A new puppy is a very demanding little soul and her arrival needs careful planning.
Never take a puppy because you have seen a nice litter, become excited by the prospect of having your puppy and must have her now! There are always nice litters being born so plan to have your puppy at the best possible time for you - which is not usually "now".
In the first place consider holidays, are you planning to go abroad in the near future?
Remember that even if you have a relative or friend who has offered to take care of your puppy you will not want to leave her until she is several months old. Your relative or friend may be used to dogs but will they want to get up in the middle of the night to let her out? Will they be prepared for accidents in the house? Is their garden secure? How safe is their house for a very young puppy? Your puppy is your responsibility and she should not be left with anyone else until she is responsive to commands and well behaved both in and outside the house.
Also remember that most boarding kennels will, quite properly, not take puppies until they are several months old.
So if you have a holiday planned, plan to have your puppy when you return, by all means find a good breeder who plans to have a puppy available after your holiday and book a puppy with them. Most breeders will keep a puppy for you until it is 10 or 12 weeks if you explain that you have a holiday booked.
If you have children you will need to plan around the school holidays but remember that these are very busy times with youngsters needing to be run around from friend to friend, visits to attractions, perhaps visits from other family members.
Sometimes parents think that having a puppy at the beginning of the school holidays will allow the children to enjoy the new "baby" from the start but it is usually better to bring the puppy home well before the holidays begin whilst the house is quiet and your day is your own to plan.
Bear in mind that you will need to be available to feed you puppy four times a day at fixed times. You will need to let her out several times a day and she will not wait for you to finish what your doing! You will need to play and teach her several times a day. There may some sleepless nights, can you cope well with lack of sleep and demanding children and a demanding puppy all at the same time?
Children tire quickly of new things, a baby puppy certainly won't keep children's interests for very long and puppies need plenty of sleep, children may plague the puppy when she needs to sleep but have other distractions when she is ready to play.
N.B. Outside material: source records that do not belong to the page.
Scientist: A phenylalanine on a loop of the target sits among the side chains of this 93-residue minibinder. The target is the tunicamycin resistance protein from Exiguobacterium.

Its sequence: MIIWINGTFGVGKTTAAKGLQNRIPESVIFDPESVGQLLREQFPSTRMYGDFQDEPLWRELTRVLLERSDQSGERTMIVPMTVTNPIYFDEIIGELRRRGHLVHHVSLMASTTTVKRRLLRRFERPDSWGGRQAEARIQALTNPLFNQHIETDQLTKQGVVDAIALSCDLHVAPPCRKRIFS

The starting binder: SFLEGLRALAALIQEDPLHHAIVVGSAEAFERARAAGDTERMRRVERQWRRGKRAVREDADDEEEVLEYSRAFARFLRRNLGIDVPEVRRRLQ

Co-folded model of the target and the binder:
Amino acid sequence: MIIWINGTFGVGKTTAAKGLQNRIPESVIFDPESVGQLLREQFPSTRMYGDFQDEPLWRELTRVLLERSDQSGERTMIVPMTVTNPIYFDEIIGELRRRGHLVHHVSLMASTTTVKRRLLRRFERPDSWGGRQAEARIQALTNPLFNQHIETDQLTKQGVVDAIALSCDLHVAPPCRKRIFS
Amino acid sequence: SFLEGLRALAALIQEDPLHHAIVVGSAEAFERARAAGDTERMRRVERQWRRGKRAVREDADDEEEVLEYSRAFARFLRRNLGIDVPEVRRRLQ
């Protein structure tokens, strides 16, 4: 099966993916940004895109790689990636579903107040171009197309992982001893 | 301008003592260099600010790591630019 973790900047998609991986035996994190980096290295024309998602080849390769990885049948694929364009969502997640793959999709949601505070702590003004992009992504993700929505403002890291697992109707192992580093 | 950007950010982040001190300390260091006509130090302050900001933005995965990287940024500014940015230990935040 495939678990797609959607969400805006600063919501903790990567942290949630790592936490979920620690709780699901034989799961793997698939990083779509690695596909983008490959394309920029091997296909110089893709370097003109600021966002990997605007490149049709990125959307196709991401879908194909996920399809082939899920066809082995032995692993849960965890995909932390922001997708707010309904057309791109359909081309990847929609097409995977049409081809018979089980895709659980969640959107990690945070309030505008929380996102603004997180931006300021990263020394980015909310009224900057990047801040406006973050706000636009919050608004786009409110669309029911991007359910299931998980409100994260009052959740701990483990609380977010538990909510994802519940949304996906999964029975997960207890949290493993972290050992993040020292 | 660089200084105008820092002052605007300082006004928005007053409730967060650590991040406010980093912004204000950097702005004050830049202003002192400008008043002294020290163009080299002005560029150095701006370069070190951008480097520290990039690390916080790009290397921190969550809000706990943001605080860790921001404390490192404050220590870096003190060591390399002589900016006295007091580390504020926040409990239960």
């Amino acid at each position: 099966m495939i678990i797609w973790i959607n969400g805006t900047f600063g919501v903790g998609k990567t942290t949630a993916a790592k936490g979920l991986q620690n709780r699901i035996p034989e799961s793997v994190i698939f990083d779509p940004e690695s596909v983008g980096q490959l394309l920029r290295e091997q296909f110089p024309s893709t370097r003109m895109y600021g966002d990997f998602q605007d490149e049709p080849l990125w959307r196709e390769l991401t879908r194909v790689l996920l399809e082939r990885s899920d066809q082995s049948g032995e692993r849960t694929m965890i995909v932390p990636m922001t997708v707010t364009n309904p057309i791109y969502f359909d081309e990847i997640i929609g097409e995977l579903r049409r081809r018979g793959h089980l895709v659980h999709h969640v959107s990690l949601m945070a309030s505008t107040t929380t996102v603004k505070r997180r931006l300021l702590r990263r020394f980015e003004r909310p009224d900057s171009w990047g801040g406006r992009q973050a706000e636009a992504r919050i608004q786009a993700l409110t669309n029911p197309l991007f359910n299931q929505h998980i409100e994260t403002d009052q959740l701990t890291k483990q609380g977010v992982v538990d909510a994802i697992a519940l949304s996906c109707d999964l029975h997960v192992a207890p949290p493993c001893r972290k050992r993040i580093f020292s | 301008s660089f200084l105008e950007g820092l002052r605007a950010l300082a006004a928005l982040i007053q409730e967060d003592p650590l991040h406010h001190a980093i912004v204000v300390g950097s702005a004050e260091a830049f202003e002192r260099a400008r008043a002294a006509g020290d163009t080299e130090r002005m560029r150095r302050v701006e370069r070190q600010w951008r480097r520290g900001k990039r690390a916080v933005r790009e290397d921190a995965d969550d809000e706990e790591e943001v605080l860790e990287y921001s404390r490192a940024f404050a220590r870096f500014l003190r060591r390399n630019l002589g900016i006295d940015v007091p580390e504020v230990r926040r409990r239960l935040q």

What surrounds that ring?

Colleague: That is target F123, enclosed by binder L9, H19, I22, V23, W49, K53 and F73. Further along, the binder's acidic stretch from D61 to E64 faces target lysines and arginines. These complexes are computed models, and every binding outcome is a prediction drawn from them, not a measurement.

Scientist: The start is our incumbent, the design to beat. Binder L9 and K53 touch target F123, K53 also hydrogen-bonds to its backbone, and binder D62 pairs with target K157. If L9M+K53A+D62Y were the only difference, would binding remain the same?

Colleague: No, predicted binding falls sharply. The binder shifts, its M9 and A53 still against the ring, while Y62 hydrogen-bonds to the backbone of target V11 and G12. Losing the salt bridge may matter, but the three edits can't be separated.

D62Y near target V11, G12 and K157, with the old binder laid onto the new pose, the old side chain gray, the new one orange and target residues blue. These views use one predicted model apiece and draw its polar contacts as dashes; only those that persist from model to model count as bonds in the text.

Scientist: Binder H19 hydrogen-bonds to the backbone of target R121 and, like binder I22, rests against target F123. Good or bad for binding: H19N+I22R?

Also consider that if your children's playmates are likely to be in and out coming to see puppy they may pose a potential health risk to her especially if they have dogs in their own homes who may not be inoculated.
It is best to form a routine, finish your puppy's inoculations, establish some house training and make sure that she knows some commands before the holidays start then ensure that the children understand and respect the routine you have in place, adopt the commands you have taught puppy and play their part in helping to house train and care for her.
Consider arranging to bring your puppy home about 1 to 3 months before the school holidays begin so that the novelty can wear off a little, routines be established and some training be in progress before the chaos of school holidays begin.